### What is being asked:
Pictures excluded, copy every record that follows exactly as it appears.

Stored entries
######

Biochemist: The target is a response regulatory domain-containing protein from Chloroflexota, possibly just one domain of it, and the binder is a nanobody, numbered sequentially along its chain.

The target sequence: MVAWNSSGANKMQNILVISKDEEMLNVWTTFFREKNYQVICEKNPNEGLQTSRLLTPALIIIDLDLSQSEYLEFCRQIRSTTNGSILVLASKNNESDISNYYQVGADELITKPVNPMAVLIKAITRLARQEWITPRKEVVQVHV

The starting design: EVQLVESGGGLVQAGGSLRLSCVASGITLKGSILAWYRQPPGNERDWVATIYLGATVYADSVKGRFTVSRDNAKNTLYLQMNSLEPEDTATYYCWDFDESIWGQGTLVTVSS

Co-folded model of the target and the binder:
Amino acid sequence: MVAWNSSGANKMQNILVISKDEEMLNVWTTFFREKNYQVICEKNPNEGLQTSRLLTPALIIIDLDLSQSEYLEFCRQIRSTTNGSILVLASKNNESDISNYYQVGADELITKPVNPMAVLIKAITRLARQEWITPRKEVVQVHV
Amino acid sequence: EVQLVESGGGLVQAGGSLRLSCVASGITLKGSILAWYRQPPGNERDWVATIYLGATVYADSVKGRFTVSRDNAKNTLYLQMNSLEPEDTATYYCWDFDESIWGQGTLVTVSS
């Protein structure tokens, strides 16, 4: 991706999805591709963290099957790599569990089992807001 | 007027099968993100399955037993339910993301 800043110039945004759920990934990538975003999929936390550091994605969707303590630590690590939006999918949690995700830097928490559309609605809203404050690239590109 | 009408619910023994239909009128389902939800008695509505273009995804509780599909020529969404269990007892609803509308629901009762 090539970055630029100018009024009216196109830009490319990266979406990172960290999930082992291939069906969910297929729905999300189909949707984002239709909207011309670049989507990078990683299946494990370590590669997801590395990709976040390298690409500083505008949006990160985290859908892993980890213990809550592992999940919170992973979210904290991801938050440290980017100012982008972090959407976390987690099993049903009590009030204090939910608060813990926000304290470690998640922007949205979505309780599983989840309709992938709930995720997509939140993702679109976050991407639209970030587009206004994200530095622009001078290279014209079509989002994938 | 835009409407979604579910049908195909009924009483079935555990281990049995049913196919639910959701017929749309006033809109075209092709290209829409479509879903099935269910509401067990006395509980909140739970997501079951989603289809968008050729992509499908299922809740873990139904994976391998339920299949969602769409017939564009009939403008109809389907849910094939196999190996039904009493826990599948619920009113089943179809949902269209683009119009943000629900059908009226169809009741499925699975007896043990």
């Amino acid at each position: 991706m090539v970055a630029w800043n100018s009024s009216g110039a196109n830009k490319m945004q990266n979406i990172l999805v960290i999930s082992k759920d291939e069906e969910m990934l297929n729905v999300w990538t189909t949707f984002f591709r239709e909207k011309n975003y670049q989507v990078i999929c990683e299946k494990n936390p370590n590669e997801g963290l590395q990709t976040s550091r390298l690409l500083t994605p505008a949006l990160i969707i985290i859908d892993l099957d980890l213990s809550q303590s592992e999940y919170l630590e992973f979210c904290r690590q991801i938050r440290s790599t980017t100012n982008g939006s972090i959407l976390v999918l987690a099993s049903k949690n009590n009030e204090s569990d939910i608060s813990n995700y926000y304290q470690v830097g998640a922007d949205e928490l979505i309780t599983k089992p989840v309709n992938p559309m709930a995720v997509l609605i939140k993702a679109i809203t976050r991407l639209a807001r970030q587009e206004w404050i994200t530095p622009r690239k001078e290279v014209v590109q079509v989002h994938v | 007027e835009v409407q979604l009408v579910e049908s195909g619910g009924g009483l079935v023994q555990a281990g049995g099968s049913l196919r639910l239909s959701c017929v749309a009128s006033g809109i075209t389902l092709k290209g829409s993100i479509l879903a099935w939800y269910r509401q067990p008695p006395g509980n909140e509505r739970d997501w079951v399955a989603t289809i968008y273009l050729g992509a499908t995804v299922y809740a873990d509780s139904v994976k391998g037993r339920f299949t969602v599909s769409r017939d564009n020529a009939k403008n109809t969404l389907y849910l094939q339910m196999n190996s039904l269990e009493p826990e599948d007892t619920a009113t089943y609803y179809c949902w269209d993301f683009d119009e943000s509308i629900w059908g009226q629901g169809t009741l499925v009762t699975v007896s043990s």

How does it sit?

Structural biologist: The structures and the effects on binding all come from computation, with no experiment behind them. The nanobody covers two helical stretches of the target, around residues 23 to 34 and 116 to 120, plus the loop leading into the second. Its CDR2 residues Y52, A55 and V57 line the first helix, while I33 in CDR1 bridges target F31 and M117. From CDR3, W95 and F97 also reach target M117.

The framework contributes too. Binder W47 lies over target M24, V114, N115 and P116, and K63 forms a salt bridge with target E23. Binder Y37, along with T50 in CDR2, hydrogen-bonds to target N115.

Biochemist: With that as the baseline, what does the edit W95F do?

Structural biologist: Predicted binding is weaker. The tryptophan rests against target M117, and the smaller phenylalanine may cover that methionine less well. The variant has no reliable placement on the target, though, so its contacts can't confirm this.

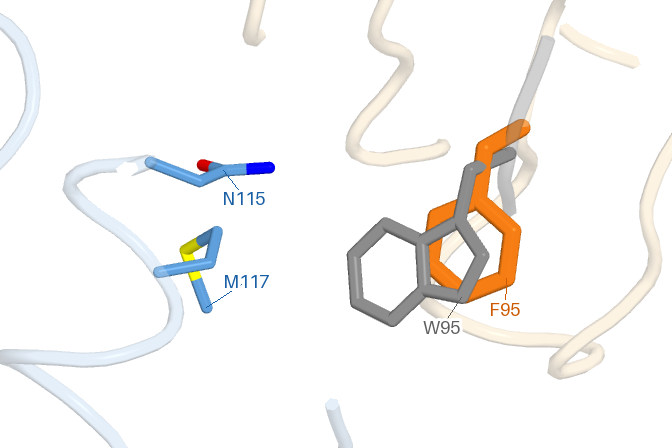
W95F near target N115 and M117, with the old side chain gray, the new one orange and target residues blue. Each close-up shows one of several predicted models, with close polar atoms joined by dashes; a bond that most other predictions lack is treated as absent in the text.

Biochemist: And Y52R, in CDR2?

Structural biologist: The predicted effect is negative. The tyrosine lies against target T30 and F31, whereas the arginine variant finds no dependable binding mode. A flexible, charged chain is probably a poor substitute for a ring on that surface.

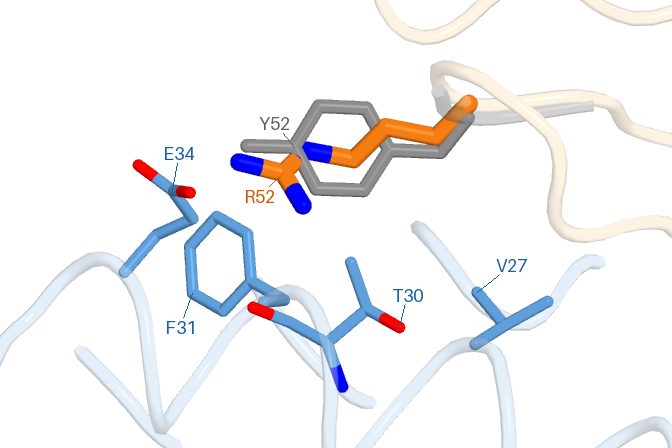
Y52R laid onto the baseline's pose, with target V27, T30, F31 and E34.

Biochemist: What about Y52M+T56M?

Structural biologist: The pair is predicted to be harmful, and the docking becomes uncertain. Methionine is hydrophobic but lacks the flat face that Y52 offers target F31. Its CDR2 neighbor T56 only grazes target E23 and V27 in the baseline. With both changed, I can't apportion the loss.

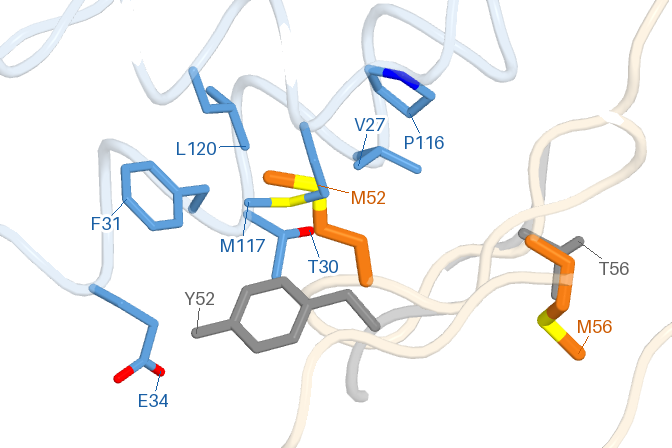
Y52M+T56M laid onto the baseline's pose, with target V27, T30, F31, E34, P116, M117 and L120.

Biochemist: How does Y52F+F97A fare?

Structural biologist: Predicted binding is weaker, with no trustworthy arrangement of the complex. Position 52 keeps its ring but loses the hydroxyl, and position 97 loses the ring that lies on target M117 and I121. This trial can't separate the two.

######

### Exercise result:
Biochemist: The target is a response regulatory domain-containing protein from Chloroflexota, possibly just one domain of it, and the binder is a nanobody, numbered sequentially along its chain.

The target sequence: MVAWNSSGANKMQNILVISKDEEMLNVWTTFFREKNYQVICEKNPNEGLQTSRLLTPALIIIDLDLSQSEYLEFCRQIRSTTNGSILVLASKNNESDISNYYQVGADELITKPVNPMAVLIKAITRLARQEWITPRKEVVQVHV

The starting design: EVQLVESGGGLVQAGGSLRLSCVASGITLKGSILAWYRQPPGNERDWVATIYLGATVYADSVKGRFTVSRDNAKNTLYLQMNSLEPEDTATYYCWDFDESIWGQGTLVTVSS

Co-folded model of the target and the binder:
Amino acid sequence: MVAWNSSGANKMQNILVISKDEEMLNVWTTFFREKNYQVICEKNPNEGLQTSRLLTPALIIIDLDLSQSEYLEFCRQIRSTTNGSILVLASKNNESDISNYYQVGADELITKPVNPMAVLIKAITRLARQEWITPRKEVVQVHV
Amino acid sequence: EVQLVESGGGLVQAGGSLRLSCVASGITLKGSILAWYRQPPGNERDWVATIYLGATVYADSVKGRFTVSRDNAKNTLYLQMNSLEPEDTATYYCWDFDESIWGQGTLVTVSS
């Protein structure tokens, strides 16, 4: 991706999805591709963290099957790599569990089992807001 | 007027099968993100399955037993339910993301 800043110039945004759920990934990538975003999929936390550091994605969707303590630590690590939006999918949690995700830097928490559309609605809203404050690239590109 | 009408619910023994239909009128389902939800008695509505273009995804509780599909020529969404269990007892609803509308629901009762 090539970055630029100018009024009216196109830009490319990266979406990172960290999930082992291939069906969910297929729905999300189909949707984002239709909207011309670049989507990078990683299946494990370590590669997801590395990709976040390298690409500083505008949006990160985290859908892993980890213990809550592992999940919170992973979210904290991801938050440290980017100012982008972090959407976390987690099993049903009590009030204090939910608060813990926000304290470690998640922007949205979505309780599983989840309709992938709930995720997509939140993702679109976050991407639209970030587009206004994200530095622009001078290279014209079509989002994938 | 835009409407979604579910049908195909009924009483079935555990281990049995049913196919639910959701017929749309006033809109075209092709290209829409479509879903099935269910509401067990006395509980909140739970997501079951989603289809968008050729992509499908299922809740873990139904994976391998339920299949969602769409017939564009009939403008109809389907849910094939196999190996039904009493826990599948619920009113089943179809949902269209683009119009943000629900059908009226169809009741499925699975007896043990």
């Amino acid at each position: 991706m090539v970055a630029w800043n100018s009024s009216g110039a196109n830009k490319m945004q990266n979406i990172l999805v960290i999930s082992k759920d291939e069906e969910m990934l297929n729905v999300w990538t189909t949707f984002f591709r239709e909207k011309n975003y670049q989507v990078i999929c990683e299946k494990n936390p370590n590669e997801g963290l590395q990709t976040s550091r390298l690409l500083t994605p505008a949006l990160i969707i985290i859908d892993l099957d980890l213990s809550q303590s592992e999940y919170l630590e992973f979210c904290r690590q991801i938050r440290s790599t980017t100012n982008g939006s972090i959407l976390v999918l987690a099993s049903k949690n009590n009030e204090s569990d939910i608060s813990n995700y926000y304290q470690v830097g998640a922007d949205e928490l979505i309780t599983k089992p989840v309709n992938p559309m709930a995720v997509l609605i939140k993702a679109i809203t976050r991407l639209a807001r970030q587009e206004w404050i994200t530095p622009r690239k001078e290279v014209v590109q079509v989002h994938v | 007027e835009v409407q979604l009408v579910e049908s195909g619910g009924g009483l079935v023994q555990a281990g049995g099968s049913l196919r639910l239909s959701c017929v749309a009128s006033g809109i075209t389902l092709k290209g829409s993100i479509l879903a099935w939800y269910r509401q067990p008695p006395g509980n909140e509505r739970d997501w079951v399955a989603t289809i968008y273009l050729g992509a499908t995804v299922y809740a873990d509780s139904v994976k391998g037993r339920f299949t969602v599909s769409r017939d564009n020529a009939k403008n109809t969404l389907y849910l094939q339910m196999n190996s039904l269990e009493p826990e599948d007892t619920a009113t089943y609803y179809c949902w269209d993301f683009d119009e943000s509308i629900w059908g009226q629901g169809t009741l499925v009762t699975v007896s043990s």

How does it sit?

Structural biologist: The structures and the effects on binding all come from computation, with no experiment behind them. The nanobody covers two helical stretches of the target, around residues 23 to 34 and 116 to 120, plus the loop leading into the second. Its CDR2 residues Y52, A55 and V57 line the first helix, while I33 in CDR1 bridges target F31 and M117. From CDR3, W95 and F97 also reach target M117.

The framework contributes too. Binder W47 lies over target M24, V114, N115 and P116, and K63 forms a salt bridge with target E23. Binder Y37, along with T50 in CDR2, hydrogen-bonds to target N115.

Biochemist: With that as the baseline, what does the edit W95F do?

Structural biologist: Predicted binding is weaker. The tryptophan rests against target M117, and the smaller phenylalanine may cover that methionine less well. The variant has no reliable placement on the target, though, so its contacts can't confirm this.

W95F near target N115 and M117, with the old side chain gray, the new one orange and target residues blue. Each close-up shows one of several predicted models, with close polar atoms joined by dashes; a bond that most other predictions lack is treated as absent in the text.

Biochemist: And Y52R, in CDR2?

Structural biologist: The predicted effect is negative. The tyrosine lies against target T30 and F31, whereas the arginine variant finds no dependable binding mode. A flexible, charged chain is probably a poor substitute for a ring on that surface.

Y52R laid onto the baseline's pose, with target V27, T30, F31 and E34.

Biochemist: What about Y52M+T56M?

Structural biologist: The pair is predicted to be harmful, and the docking becomes uncertain. Methionine is hydrophobic but lacks the flat face that Y52 offers target F31. Its CDR2 neighbor T56 only grazes target E23 and V27 in the baseline. With both changed, I can't apportion the loss.

Y52M+T56M laid onto the baseline's pose, with target V27, T30, F31, E34, P116, M117 and L120.

Biochemist: How does Y52F+F97A fare?

Structural biologist: Predicted binding is weaker, with no trustworthy arrangement of the complex. Position 52 keeps its ring but loses the hydroxyl, and position 97 loses the ring that lies on target M117 and I121. This trial can't separate the two.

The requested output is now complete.